In the low RS group, 10-year DFS was 60% with tamoxifen alone and 64% with CAF-T. In the high RS group, 10-year DFS was 43% with tamoxifen alone compared with 55% with CAF-T; that was a strong benefit. Therefore the 21-gene recurrence score assay was not only prognostic, but also predictive for the benefit of chemotherapy, and this was statistically significant in a Cox multivariate analysis. The RS was also predictive for OS in this trial; there was no benefit to CAF in the low RS group in either the first five years or over the entire time period, but there was a strong impact of CAF in the high RS group, both in the first five years and carrying over the entire 10 years of follow-up. In the high RS group, 10-year OS was 51% among patients receiving tamoxifen alone compared with 68% among patients receiving CAF-T. The conclusions of the authors were that this 21-gene recurrence score was prognostic for tamoxifen-treated patients with positive nodes, that chemotherapy benefit is predicted when the RS is high, and that a low RS may define a group of women with positive nodes who do not appear to benefit from anthracycline-based chemotherapy.

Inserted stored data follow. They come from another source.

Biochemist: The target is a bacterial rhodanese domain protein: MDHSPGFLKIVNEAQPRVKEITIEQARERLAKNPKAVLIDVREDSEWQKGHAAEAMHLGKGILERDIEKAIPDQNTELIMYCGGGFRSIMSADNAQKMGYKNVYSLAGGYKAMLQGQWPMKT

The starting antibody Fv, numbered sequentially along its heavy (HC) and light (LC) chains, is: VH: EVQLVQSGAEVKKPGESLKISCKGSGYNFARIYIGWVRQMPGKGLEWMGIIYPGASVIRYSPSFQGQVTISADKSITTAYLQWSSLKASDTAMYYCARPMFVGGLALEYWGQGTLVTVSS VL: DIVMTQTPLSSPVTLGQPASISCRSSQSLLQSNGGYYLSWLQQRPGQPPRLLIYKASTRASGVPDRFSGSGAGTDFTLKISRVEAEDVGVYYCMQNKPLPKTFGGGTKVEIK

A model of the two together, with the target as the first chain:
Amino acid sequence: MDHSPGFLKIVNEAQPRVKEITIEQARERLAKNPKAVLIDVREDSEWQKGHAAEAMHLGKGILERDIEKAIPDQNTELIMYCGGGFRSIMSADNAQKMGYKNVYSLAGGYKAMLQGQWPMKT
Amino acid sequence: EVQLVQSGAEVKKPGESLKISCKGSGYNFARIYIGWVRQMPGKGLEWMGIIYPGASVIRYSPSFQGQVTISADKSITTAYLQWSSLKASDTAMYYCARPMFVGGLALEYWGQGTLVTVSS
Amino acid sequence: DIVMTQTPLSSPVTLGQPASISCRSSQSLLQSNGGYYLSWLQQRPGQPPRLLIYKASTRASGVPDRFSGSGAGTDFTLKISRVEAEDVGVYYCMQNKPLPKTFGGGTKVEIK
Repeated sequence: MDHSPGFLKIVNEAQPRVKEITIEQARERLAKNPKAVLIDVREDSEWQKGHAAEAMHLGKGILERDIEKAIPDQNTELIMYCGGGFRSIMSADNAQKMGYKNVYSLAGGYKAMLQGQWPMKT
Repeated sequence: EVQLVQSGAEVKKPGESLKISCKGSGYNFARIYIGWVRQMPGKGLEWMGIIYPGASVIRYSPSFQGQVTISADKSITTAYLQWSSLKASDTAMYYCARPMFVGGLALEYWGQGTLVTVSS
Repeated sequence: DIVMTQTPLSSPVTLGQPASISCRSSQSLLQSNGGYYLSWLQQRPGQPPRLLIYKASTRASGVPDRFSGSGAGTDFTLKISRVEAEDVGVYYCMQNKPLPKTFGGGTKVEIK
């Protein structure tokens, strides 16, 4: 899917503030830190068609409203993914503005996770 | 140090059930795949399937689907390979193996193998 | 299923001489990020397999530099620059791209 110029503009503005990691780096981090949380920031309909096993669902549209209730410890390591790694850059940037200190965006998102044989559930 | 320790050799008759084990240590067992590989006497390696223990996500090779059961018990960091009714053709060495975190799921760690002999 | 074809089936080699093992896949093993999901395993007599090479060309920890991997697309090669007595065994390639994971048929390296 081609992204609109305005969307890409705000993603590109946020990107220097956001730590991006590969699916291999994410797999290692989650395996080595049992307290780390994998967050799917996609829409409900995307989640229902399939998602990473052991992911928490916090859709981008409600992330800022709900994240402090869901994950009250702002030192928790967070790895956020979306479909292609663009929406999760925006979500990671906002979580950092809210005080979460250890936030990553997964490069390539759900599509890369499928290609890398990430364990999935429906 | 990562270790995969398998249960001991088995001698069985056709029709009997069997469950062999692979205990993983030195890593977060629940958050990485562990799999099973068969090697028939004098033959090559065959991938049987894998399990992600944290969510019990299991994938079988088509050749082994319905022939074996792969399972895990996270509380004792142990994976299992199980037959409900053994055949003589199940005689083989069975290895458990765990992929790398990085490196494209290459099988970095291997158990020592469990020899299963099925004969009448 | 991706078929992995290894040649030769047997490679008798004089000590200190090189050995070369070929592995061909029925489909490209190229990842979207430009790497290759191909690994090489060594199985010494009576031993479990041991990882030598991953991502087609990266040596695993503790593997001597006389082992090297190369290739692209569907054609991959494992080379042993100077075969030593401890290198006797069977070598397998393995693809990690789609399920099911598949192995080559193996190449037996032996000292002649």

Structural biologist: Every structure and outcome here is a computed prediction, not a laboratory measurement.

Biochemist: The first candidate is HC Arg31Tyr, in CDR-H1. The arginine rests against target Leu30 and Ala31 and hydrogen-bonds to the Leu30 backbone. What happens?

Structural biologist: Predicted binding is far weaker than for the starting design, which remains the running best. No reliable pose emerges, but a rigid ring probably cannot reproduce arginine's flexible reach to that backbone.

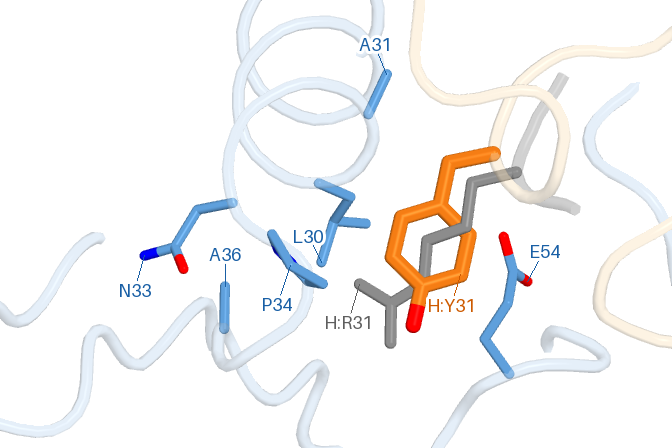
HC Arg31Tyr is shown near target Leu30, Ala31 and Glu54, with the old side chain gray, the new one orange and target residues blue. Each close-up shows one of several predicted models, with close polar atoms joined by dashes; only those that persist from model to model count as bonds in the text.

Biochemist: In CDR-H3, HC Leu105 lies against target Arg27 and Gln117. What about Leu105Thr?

There is one other trial with node-positive patients that had previously been presented at ASCO and was updated at San Antonio, and that is an analysis of ECOG 2197.4 This trial design was different from the Intergroup trial in that it did not compare tamoxifen to tamoxifen and chemotherapy; the arms of this trial compared two different types of chemotherapy and all patients received tamoxifen if they were hormone receptor-positive. They selected a group of patients for the Oncotype DX test and they did centralized testing for ER, PR, HER2, and grade. What they found was that for hormone receptor-positive patients with 0-3 positive nodes treated with a standard adjuvant chemo-hormonal therapy, they had comparable outcomes for 1-node positive versus 0 nodes. The RS correlated positively with recurrence, and a low RS was predictive of an excellent outcome at five years, with only a 3% recurrence rate if one positive node was detected. It should be kept in mind that everyone received chemotherapy in this case. A low RS was found in almost half of these patients who were hormone receptor-positive. The authors concluded that the RS provides additional information that is complementary to the clinical pathologic features that are normally reported on breast cancer patients and that are integrated into the analysis provided by Adjuvant! Online, another model that predicts DFS after adjuvant therapy.
OncoEd: Can you comment on the differences between Oncotype DX and the 70-gene assay, MammaPrint®?
Dr. Schwartzberg: There are other tests that are being developed to evaluate the expression of genes that are important in prognosis and prediction of response to specific breast cancer therapies. The Oncotype DX test is done on formalin-fixed paraffin-embedded tissue, which has the advantage that it can be done on archival samples and can be done by RT-PCR, which remains accurate in that setting. Another approach is to look at gene microarray technology, and that is what is done in another test, MammaPrint, which is done on 70 genes; interestingly, almost a completely different gene set from those found in the 21-gene recurrence score assay. This test is done on fresh-frozen tissue, and because most American pathology groups and surgeons are not set up to store fresh-frozen tumor tissue at this moment, MammaPrint has limited practical applicability. However, from a scientific perspective it remains very interesting indeed.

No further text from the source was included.